Could you copy every line from the material below in which "binding" appears?

SOURCE RECORDS:

*** Block opens ***

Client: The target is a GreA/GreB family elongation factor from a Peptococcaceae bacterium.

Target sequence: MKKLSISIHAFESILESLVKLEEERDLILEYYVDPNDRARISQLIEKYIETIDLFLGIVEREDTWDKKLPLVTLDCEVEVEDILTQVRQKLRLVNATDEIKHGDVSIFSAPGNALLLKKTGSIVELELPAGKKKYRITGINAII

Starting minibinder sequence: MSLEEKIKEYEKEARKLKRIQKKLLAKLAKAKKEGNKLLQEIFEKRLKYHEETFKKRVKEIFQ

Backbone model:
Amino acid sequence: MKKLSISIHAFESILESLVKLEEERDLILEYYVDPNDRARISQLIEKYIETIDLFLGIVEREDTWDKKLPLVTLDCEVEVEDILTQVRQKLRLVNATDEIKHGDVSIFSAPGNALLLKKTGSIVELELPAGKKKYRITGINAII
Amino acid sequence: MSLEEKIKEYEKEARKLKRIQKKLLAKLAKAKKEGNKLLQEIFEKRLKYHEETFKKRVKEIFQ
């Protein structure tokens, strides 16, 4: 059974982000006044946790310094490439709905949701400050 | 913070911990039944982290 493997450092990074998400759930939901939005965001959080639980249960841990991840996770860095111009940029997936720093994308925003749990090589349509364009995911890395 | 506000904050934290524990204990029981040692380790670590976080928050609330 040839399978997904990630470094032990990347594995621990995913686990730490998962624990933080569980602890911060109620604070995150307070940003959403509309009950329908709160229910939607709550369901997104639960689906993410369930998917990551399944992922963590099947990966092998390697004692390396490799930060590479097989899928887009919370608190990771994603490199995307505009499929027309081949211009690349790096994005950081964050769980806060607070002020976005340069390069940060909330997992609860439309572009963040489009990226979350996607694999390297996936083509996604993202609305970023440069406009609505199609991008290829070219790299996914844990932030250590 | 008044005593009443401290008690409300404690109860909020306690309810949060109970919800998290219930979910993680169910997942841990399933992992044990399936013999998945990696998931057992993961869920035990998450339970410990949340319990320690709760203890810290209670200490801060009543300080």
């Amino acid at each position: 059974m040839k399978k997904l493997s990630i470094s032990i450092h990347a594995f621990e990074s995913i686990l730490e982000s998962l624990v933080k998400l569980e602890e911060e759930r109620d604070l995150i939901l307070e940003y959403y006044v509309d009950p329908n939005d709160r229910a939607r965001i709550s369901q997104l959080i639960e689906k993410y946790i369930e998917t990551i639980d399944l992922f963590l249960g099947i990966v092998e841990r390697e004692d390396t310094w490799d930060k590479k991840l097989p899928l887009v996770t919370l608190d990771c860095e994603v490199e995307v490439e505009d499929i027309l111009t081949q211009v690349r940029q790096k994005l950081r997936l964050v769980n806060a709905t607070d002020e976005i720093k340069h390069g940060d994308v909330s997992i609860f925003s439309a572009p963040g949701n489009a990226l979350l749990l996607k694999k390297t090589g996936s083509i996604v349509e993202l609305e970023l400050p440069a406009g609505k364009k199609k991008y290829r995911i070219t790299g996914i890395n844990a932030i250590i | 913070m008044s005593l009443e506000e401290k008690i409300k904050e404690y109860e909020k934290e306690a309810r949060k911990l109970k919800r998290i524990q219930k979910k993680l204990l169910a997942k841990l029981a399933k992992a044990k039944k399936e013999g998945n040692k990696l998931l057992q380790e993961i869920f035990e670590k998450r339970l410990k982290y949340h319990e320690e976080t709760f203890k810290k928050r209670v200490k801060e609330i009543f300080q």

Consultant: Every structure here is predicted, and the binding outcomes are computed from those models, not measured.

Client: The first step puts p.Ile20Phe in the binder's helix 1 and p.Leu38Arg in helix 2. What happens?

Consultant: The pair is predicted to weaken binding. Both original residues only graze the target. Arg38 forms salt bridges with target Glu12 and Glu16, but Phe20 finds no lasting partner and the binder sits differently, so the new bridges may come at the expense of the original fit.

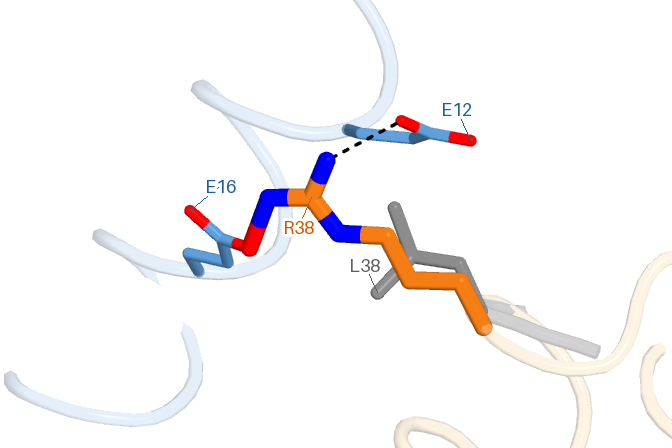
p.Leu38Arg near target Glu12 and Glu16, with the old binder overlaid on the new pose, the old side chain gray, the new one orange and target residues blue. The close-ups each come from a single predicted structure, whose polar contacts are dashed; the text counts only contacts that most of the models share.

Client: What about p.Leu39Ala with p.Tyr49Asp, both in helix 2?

*** Block closes ***

REPLY:
Consultant: Every structure here is predicted, and the binding outcomes are computed from those models, not measured.
Consultant: The pair is predicted to weaken binding. Both original residues only graze the target. Arg38 forms salt bridges with target Glu12 and Glu16, but Phe20 finds no lasting partner and the binder sits differently, so the new bridges may come at the expense of the original fit.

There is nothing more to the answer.